What the task requires ::
For the data below, retype word for word the lines from the one containing "I63A/F64Q beside target" through the one containing "I25L with target"; drop the pictures.

━━━━━ Exercise data ━━━━━

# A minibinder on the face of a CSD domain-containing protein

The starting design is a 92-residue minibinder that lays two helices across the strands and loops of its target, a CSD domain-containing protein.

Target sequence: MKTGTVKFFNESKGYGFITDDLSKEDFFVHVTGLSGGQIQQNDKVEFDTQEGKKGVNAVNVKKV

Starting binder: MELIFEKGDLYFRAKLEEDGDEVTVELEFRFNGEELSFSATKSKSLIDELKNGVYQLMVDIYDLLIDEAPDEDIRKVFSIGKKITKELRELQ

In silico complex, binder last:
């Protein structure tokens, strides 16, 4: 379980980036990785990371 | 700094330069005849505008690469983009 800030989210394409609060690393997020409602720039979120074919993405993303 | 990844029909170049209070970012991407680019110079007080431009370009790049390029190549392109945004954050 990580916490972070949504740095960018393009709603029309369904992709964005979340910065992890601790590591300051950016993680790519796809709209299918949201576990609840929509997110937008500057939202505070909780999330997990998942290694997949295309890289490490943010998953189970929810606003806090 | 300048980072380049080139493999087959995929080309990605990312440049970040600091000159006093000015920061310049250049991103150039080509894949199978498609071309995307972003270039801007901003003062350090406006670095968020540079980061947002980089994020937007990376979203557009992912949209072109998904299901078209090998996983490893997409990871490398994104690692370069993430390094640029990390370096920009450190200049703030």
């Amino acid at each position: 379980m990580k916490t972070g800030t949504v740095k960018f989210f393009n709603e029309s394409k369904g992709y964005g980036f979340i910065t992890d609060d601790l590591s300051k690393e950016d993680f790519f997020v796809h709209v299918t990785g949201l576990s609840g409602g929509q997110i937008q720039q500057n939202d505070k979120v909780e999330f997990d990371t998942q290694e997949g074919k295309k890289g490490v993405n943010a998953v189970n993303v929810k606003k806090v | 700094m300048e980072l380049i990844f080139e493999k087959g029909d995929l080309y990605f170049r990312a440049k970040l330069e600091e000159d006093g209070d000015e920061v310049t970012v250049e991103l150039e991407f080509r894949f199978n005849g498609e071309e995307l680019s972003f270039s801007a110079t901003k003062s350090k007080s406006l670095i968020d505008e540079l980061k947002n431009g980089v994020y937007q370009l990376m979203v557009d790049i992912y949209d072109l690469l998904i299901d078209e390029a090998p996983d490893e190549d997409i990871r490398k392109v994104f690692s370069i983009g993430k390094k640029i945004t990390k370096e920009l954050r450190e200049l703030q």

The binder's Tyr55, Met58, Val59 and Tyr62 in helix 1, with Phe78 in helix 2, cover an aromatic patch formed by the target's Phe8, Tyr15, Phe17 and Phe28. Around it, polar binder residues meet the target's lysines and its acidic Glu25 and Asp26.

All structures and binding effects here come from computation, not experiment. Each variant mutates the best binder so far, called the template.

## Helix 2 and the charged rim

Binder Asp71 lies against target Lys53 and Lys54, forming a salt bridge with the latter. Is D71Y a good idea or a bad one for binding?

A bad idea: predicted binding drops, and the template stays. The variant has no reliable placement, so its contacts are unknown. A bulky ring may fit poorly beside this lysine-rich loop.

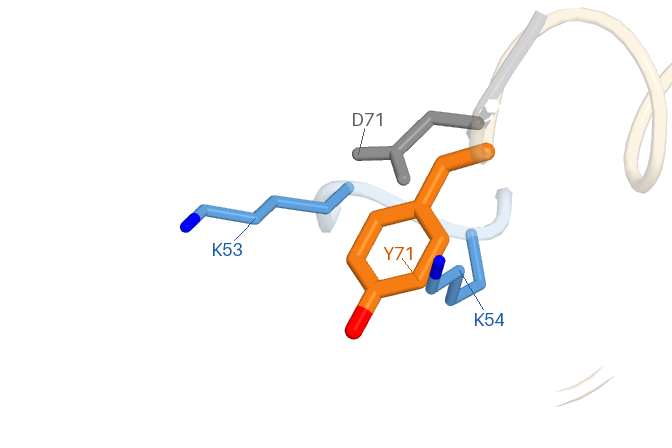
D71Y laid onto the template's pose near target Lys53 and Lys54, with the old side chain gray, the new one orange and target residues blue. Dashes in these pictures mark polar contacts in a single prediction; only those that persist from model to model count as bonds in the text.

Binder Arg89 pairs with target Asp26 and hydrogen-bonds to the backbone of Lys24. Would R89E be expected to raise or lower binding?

━━━━━
━━━━━ Exercise data ━━━━━

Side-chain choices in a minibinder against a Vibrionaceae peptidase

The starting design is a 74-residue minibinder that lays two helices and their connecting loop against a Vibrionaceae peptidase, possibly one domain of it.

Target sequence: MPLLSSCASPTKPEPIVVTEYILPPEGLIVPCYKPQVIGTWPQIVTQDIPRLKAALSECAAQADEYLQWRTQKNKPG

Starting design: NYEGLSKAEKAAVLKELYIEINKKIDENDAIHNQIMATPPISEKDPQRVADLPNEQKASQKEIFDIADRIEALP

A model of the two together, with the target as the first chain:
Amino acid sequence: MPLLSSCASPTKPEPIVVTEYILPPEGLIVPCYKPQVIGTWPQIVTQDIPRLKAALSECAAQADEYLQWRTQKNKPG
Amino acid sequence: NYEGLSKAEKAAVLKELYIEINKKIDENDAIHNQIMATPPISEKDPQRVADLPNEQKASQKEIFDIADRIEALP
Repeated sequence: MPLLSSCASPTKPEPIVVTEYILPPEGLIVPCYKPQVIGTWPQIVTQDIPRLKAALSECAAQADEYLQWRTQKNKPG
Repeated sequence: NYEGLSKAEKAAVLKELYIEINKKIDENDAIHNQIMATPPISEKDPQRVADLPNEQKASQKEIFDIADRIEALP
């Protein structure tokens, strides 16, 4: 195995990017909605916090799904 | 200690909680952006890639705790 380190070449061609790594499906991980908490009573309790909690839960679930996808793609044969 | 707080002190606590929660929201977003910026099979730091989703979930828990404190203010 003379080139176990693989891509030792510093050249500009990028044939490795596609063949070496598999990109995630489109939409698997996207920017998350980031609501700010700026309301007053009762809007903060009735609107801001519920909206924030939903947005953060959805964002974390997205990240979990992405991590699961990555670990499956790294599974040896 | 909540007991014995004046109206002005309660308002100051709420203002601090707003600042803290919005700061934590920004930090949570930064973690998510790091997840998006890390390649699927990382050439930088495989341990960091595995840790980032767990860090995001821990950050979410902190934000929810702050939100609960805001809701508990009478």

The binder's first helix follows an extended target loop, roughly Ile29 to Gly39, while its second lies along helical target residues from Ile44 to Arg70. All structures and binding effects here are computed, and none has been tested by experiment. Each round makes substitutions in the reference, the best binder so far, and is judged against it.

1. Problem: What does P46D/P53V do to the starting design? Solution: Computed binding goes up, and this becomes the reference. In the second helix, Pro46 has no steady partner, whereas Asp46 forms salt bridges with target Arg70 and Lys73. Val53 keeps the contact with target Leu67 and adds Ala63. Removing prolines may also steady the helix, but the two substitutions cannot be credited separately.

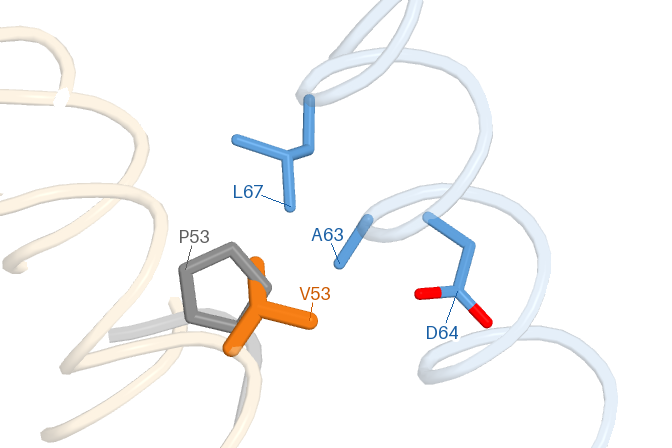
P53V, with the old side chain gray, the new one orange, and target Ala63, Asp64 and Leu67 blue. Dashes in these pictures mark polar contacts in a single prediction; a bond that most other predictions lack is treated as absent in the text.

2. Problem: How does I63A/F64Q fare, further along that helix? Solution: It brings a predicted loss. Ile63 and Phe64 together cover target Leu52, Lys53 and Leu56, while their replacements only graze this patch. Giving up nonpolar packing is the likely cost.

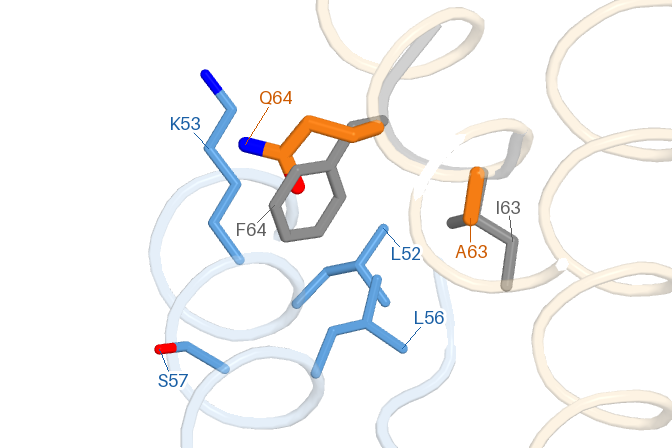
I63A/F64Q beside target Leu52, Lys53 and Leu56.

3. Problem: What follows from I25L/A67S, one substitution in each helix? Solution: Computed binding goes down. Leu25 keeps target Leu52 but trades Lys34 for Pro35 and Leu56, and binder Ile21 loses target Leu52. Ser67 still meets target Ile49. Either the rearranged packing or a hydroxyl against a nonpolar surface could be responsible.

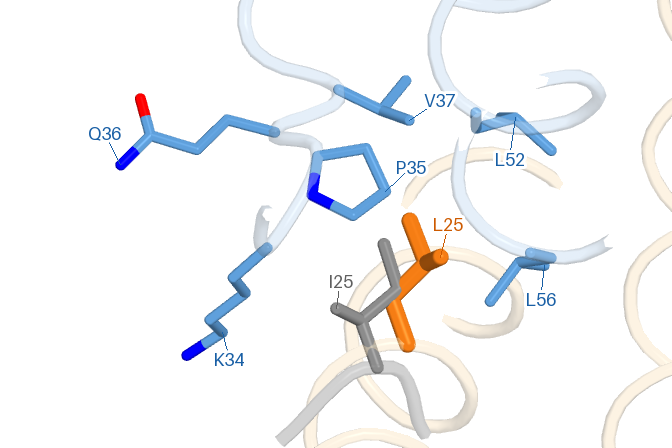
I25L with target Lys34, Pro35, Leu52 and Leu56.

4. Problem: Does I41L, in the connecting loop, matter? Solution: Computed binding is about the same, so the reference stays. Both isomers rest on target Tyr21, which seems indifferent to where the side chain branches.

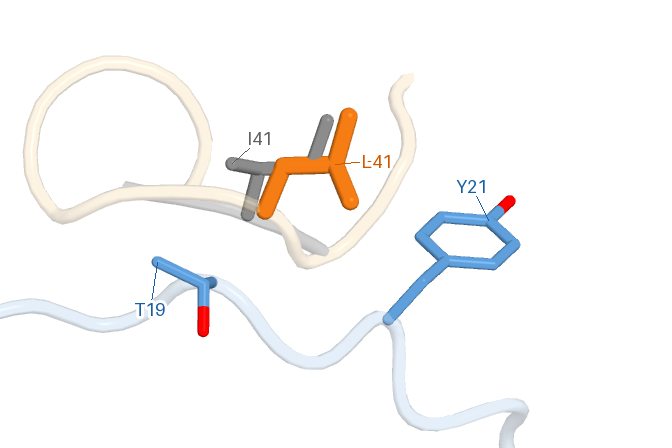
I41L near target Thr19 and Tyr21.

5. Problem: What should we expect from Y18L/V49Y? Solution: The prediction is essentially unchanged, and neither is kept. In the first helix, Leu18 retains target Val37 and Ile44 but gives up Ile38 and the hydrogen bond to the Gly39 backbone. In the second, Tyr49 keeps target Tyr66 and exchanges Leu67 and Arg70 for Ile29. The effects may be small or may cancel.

━━━━━
━━━━━ Exercise data ━━━━━

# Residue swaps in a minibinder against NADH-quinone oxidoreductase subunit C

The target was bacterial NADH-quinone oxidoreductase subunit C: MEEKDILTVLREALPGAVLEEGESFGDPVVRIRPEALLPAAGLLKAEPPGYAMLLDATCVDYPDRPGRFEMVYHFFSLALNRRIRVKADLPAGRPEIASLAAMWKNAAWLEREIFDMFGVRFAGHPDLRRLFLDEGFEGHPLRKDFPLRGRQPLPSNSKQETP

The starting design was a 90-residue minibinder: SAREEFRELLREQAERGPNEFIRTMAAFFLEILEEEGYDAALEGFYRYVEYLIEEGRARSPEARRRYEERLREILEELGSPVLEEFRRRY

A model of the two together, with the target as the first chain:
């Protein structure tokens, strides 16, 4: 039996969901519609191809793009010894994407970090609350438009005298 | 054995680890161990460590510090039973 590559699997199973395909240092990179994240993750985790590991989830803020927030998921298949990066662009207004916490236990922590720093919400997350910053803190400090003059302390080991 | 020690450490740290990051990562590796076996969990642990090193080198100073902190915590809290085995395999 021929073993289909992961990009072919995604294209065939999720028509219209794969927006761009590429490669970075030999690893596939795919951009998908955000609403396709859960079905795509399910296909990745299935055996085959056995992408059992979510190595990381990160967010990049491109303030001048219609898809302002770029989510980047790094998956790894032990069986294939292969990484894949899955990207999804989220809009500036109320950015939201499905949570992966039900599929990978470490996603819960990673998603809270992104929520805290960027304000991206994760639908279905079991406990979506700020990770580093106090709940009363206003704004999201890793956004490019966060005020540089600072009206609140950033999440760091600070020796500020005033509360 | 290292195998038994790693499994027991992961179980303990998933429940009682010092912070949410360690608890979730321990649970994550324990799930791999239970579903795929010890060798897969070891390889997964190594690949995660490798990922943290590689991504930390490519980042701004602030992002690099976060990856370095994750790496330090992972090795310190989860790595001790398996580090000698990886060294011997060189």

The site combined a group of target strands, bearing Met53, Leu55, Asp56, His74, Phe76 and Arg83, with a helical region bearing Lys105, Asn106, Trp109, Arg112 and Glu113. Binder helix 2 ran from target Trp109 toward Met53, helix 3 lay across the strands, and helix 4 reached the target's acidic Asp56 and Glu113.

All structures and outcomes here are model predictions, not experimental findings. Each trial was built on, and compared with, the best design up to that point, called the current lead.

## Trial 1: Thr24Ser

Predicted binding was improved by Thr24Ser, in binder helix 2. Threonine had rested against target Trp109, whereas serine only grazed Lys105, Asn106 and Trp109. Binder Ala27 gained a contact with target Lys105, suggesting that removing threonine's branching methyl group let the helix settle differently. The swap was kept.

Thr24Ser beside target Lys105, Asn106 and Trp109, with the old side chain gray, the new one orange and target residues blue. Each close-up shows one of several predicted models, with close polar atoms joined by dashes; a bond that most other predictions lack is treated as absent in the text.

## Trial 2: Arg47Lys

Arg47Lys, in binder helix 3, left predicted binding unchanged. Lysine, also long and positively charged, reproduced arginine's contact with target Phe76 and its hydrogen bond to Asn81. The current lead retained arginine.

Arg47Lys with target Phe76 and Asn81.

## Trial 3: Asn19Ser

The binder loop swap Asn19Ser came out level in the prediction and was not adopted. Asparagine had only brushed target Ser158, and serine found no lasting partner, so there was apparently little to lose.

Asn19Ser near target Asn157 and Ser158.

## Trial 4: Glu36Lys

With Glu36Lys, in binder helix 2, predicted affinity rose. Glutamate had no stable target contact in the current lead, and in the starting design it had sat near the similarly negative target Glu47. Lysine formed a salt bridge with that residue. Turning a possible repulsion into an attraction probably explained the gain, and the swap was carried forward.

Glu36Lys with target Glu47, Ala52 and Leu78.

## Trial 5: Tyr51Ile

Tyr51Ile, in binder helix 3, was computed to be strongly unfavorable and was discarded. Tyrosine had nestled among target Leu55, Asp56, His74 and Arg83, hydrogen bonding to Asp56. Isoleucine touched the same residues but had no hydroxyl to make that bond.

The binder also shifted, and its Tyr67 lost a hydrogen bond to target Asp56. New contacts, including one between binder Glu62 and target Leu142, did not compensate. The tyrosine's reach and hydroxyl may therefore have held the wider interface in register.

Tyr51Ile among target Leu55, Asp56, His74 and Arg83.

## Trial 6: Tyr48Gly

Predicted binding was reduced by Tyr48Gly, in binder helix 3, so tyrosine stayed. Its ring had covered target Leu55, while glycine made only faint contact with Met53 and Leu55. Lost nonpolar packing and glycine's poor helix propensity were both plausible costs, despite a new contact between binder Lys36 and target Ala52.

━━━━━

Answer to this task ::
I63A/F64Q beside target Leu52, Lys53 and Leu56.

3. Problem: What follows from I25L/A67S, one substitution in each helix? Solution: Computed binding goes down. Leu25 keeps target Leu52 but trades Lys34 for Pro35 and Leu56, and binder Ile21 loses target Leu52. Ser67 still meets target Ile49. Either the rearranged packing or a hydroxyl against a nonpolar surface could be responsible.

I25L with target Lys34, Pro35, Leu52 and Leu56.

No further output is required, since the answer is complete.